China claims nearly the whole of the 3.5-million-square-kilometer South China Sea, even waters close to the shores of its Southeast Asian neighbors, and has over the past year built artificial islands in the Spratly archipelago to assert what it insists is its “undisputed sovereignty” over territory in the sea also claimed by the Philippines, Brunei, Malaysia, Vietnam and Taiwan.
The Chinese defense ministry’s statement also referenced China’s longstanding opposition to US military alliances in the region. It regards those as a form of unwelcome interference that stymies its desired status as the preeminent military power in the Asia-Pacific region.
“Strengthening the US-Philippine military alliance … is a sign of a Cold War mentality that is unbeneficial to peace and stability in the South China Sea,” it said.
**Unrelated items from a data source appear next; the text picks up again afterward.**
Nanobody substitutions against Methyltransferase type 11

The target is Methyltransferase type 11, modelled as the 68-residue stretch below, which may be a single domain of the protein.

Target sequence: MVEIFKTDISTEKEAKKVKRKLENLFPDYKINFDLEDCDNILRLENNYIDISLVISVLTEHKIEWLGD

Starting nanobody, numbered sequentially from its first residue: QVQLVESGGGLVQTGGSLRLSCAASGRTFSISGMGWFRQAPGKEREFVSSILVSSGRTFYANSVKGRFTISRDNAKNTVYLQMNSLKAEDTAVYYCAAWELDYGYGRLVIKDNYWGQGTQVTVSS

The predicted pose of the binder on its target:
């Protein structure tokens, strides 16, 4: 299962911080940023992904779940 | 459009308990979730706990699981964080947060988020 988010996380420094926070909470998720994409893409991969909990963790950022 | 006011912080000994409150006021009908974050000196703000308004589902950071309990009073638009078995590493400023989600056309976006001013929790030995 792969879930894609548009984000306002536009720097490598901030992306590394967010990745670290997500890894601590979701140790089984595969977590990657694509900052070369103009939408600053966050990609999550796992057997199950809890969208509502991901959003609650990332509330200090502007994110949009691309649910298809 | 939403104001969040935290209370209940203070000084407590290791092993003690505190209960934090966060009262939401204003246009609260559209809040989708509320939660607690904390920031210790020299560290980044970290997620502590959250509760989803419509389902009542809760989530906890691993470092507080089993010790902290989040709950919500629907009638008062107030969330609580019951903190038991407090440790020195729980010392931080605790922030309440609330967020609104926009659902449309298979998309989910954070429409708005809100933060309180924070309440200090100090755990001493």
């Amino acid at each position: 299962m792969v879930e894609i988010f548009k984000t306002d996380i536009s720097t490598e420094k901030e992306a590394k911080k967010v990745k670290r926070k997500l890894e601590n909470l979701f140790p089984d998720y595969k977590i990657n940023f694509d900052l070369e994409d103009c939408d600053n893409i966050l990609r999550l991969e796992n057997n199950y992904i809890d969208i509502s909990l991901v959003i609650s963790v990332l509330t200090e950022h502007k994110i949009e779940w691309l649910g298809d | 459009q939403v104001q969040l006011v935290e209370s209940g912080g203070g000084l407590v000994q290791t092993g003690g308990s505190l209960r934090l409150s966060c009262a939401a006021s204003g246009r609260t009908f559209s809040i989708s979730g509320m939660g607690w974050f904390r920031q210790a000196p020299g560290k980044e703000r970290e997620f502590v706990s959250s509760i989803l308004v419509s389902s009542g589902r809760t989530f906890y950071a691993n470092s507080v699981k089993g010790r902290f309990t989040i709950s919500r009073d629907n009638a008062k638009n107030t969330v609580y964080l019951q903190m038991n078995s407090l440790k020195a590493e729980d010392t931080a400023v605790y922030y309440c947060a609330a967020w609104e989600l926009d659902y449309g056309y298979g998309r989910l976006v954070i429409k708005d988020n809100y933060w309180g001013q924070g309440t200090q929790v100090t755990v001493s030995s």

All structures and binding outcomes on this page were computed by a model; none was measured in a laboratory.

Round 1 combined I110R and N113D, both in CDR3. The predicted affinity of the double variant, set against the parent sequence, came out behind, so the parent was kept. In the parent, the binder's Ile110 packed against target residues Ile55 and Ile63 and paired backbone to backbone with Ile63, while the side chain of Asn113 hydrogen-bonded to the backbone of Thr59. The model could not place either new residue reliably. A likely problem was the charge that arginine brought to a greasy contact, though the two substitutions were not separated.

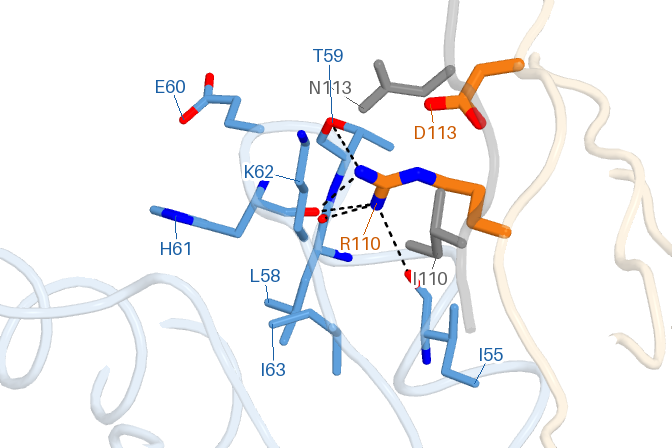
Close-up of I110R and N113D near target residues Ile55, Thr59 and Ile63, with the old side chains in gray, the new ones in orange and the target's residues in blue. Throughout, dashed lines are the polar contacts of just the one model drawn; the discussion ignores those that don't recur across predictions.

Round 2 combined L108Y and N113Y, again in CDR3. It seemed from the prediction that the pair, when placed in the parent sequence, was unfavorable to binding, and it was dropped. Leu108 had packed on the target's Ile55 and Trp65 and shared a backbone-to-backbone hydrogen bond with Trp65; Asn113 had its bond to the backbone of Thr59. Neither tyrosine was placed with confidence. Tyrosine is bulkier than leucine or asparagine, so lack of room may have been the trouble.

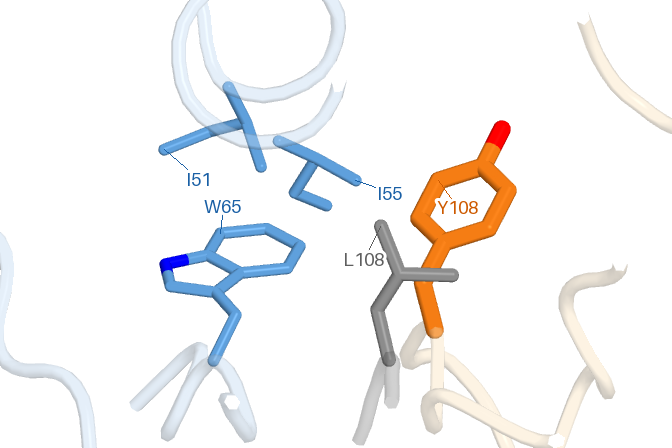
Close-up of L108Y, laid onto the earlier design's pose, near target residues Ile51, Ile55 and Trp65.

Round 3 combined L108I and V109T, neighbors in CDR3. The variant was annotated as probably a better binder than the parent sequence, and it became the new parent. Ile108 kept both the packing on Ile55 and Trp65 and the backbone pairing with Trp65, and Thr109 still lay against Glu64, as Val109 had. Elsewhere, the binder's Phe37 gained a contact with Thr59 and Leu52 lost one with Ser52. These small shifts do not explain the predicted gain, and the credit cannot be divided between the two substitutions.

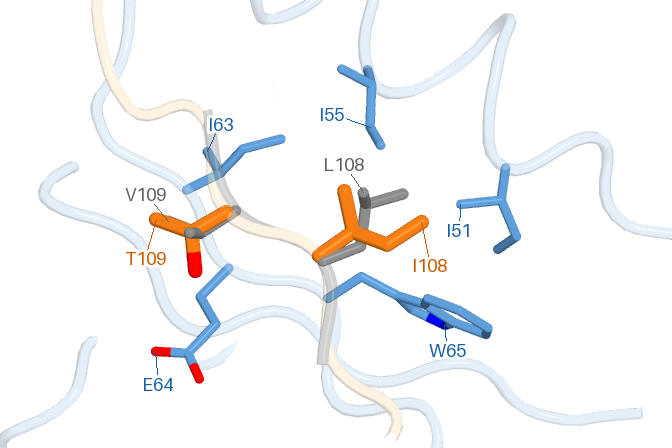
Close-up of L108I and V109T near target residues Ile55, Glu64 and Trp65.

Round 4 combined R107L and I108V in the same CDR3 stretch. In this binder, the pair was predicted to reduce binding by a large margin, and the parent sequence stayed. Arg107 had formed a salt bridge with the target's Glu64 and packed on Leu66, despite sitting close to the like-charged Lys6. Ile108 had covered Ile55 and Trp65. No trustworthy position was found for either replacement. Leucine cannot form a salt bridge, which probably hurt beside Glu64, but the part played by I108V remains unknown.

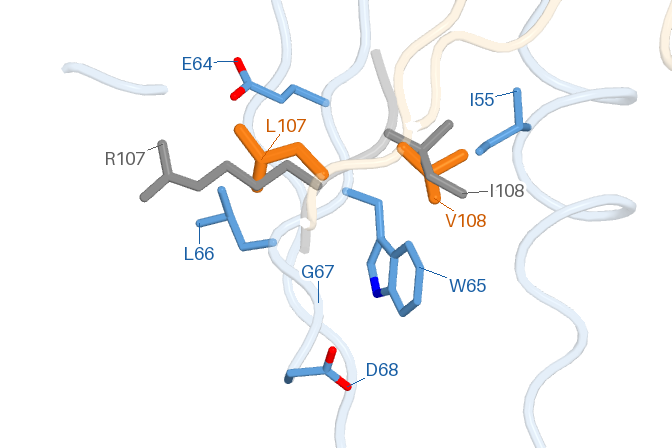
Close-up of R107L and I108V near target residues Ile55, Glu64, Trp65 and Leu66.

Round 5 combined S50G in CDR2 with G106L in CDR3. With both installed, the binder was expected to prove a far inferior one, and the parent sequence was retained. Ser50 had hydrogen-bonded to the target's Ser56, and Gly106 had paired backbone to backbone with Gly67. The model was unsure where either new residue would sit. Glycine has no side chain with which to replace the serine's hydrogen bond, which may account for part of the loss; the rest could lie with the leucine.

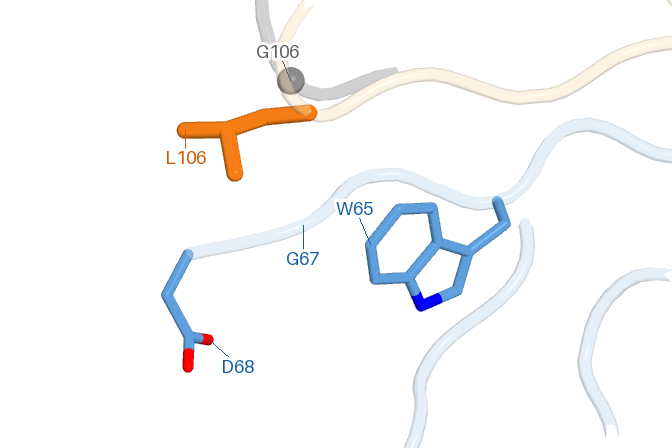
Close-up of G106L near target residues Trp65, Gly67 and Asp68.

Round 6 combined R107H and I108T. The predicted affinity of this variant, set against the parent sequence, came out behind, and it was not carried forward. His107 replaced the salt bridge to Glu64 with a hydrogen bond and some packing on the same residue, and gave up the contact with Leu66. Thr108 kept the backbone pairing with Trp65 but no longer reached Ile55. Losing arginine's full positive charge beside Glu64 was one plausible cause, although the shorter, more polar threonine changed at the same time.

On Friday, Carter emphasized the United States would back up the Philippines and other allies in the region.
“At a time of change in this dynamic region, and democratic transitions in the Philippines and the United States, we will continue to stand shoulder to shoulder,” Carter said at the closing ceremony for Balikatan 2016, the annual war games between US and Philippine troops, at Camp Aguinaldo, the Philippine military’s headquarters in Quezon City.
“We will continue to stand up for our safety and freedoms, for those of our friends and allies, and for the values, principles and rules-based order that has benefited so many for so long,” he said.
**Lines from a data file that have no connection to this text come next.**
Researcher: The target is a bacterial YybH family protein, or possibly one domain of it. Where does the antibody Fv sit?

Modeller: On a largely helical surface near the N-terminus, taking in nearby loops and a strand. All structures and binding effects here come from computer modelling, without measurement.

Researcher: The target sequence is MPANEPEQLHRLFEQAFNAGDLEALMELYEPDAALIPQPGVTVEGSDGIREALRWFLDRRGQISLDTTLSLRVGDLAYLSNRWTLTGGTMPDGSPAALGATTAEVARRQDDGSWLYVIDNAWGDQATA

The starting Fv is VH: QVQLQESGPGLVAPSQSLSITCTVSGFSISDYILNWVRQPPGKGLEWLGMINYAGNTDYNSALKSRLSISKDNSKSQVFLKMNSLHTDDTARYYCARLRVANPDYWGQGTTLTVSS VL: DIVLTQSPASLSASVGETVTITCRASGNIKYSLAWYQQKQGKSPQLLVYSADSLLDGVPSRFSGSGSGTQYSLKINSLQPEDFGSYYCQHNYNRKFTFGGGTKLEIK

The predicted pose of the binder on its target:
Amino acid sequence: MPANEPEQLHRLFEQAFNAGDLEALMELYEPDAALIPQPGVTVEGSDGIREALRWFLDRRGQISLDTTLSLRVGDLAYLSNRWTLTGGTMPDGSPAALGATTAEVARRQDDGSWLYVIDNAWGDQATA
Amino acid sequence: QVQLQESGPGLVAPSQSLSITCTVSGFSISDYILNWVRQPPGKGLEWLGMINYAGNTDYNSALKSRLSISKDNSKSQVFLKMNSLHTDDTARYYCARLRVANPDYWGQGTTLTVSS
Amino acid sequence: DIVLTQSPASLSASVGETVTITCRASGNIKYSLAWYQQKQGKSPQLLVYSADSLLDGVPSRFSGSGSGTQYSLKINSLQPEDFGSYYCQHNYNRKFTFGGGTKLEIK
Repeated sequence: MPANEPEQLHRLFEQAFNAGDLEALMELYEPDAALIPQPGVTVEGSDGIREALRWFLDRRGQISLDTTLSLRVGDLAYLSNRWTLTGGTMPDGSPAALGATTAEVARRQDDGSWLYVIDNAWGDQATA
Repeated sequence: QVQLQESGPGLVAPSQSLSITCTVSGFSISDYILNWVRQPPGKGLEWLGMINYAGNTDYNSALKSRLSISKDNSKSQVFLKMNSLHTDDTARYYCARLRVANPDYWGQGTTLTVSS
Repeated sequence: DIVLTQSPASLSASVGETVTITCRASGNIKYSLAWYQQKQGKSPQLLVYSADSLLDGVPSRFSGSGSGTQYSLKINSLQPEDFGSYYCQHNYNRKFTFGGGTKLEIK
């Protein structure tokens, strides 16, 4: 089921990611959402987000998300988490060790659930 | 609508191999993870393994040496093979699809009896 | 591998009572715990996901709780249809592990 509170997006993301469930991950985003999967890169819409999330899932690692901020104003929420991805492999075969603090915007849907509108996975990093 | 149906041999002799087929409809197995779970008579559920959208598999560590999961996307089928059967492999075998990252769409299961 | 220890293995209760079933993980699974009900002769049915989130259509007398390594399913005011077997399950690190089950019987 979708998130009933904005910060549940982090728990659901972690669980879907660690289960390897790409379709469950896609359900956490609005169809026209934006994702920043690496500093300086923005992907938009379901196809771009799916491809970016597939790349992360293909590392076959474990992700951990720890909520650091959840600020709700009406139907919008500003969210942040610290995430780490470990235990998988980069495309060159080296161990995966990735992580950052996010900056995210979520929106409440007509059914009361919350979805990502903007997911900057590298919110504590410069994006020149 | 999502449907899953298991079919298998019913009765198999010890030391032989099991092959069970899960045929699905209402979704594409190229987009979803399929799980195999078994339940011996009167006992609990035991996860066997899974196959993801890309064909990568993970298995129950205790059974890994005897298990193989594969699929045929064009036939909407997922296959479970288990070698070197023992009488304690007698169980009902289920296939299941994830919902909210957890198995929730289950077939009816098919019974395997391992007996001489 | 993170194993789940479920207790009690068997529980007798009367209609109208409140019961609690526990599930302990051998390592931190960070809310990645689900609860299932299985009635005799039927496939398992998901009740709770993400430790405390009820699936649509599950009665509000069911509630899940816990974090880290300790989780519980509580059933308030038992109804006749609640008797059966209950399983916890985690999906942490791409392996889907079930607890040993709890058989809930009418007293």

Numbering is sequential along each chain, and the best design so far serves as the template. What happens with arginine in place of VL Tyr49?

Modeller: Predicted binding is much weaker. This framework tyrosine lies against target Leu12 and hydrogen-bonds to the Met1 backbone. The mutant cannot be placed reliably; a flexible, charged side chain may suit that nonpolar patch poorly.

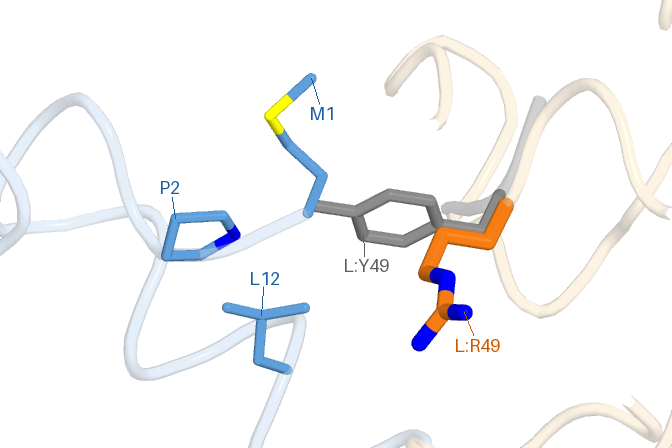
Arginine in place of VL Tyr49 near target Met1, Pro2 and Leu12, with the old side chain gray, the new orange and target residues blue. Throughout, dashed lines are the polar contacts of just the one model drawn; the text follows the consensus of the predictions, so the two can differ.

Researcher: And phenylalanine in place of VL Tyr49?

Carter’s visit aboard the Stennis underscores persistent complaints from the United States and its allies in the region about China’s military buildup in the South China Sea.
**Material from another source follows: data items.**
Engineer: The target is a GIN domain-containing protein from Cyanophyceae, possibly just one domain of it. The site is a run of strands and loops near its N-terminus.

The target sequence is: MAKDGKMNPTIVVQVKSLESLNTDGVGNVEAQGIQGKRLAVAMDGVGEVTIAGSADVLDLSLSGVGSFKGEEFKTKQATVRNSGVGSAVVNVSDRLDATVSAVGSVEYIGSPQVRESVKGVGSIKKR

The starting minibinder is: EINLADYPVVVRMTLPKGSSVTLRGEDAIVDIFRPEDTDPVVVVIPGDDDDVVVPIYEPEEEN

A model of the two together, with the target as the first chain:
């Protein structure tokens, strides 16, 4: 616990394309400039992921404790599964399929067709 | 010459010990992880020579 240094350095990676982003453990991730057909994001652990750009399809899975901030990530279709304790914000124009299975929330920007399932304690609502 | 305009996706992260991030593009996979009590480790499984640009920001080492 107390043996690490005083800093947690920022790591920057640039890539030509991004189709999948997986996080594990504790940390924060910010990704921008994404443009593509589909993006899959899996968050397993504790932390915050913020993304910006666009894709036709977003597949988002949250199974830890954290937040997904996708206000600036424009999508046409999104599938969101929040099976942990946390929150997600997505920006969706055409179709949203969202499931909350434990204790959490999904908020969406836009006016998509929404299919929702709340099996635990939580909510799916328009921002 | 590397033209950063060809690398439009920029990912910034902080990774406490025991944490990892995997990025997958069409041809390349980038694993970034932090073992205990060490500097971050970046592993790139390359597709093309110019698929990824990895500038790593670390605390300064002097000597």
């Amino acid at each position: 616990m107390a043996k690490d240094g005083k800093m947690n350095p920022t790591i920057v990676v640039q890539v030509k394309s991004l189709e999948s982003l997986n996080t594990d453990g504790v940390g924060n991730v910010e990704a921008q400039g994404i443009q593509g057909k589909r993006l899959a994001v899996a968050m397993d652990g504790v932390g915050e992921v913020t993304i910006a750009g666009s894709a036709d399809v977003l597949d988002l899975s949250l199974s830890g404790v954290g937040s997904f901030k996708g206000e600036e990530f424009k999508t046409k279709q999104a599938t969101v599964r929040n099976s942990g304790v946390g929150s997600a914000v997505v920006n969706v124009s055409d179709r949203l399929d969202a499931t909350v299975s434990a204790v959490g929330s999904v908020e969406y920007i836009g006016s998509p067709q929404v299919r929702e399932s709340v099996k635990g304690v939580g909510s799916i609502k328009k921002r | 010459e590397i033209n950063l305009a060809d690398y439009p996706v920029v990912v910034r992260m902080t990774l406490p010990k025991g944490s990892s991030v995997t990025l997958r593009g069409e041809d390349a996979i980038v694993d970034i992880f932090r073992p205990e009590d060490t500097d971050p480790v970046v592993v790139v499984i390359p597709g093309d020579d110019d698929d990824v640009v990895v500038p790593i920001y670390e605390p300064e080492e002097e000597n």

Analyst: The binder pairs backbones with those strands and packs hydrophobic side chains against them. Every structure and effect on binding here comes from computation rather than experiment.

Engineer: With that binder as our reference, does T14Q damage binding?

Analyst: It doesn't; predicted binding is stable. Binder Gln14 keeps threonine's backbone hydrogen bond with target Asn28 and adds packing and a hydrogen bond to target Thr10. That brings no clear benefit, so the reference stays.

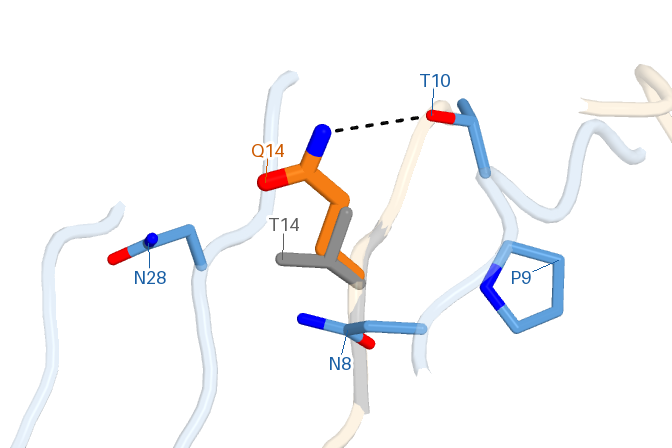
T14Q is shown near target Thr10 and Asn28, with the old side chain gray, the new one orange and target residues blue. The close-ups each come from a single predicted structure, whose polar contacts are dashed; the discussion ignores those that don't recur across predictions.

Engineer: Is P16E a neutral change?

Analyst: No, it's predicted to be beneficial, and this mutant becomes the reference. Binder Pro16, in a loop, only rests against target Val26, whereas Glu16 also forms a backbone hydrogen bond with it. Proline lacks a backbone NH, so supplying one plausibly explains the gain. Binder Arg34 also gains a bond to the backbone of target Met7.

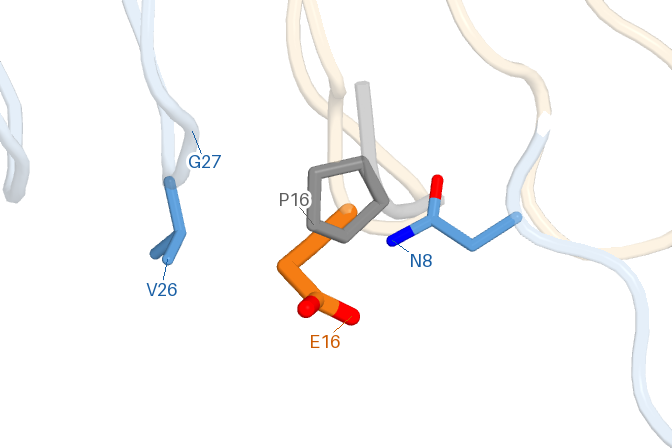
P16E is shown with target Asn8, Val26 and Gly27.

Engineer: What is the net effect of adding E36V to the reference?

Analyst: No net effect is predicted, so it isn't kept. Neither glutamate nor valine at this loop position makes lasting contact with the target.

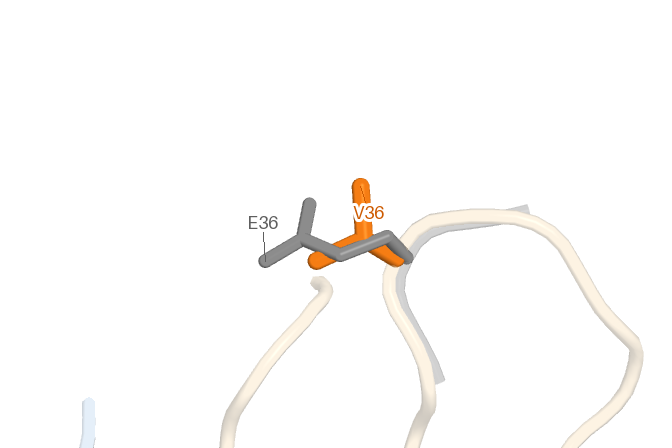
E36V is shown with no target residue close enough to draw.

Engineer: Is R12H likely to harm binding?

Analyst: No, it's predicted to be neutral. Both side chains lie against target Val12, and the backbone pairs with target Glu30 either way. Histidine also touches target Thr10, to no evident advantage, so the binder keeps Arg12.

Later in the massive gray ship’s hangar bay, Carter said his message in making the trip was that the United States “intends to continue to play a role in keeping peace and stability in this region.”
Rear Adm. Ronald Boxall, the commander of Carrier Strike Group 3, told reporters that the Stennis and the ships in the carrier’s strike group “regularly have a (Chinese) ship or two operating with us or near us.”
So far, he said, the Chinese vessels have been operating very professionally.
“We’ve been very pleased with the interactions we’ve had,” he said. “They are operating where they think they should, we’re operating where we think we should. They generally have professional discussions over the bridge about where we are.”
Flight to the carrier
Accompanied by Gazmin, Armed Forces of the Philippines Chief of Staff Gen. Hernando Iriberri and Defense Undersecretary Emmanuel Bautista, Carter rode to Villamor Air Base in Pasay City after the Balikatan closing ceremony and took a Boeing C-17 Globemaster aircraft for a flight to Palawan.
From Palawan, the closest Philippine landmass to the Spratly archipelago, they took a Bell Boeing V-22 Osprey military helicopter for a short flight to the Stennis, which was in Philippine-claimed waters.
Under a blazing sun, as the heat index pushed past 37 degrees Celsius, Carter and the Philippine officials landed on the Stennis.
Carter spent about two hours on the ship, watching a number of fighter jets shoot into the sky off the flight deck, do circles around the Stennis and then land again, roaring to a stop as their tailhook caught the arresting wire.
He later spoke to several hundred sailors in the hangar bay, including one who asked why the United States allows China to participate in the large annual military exercise in the Asia-Pacific region.
Carter said the United States wanted to work together with China, and added that Beijing should not isolate itself.
Not aimed at anyone
The United States insists that the increasing American presence in the South China Sea and the broader Asia-Pacific region is meant to show support for allies and is not aimed at any one nation.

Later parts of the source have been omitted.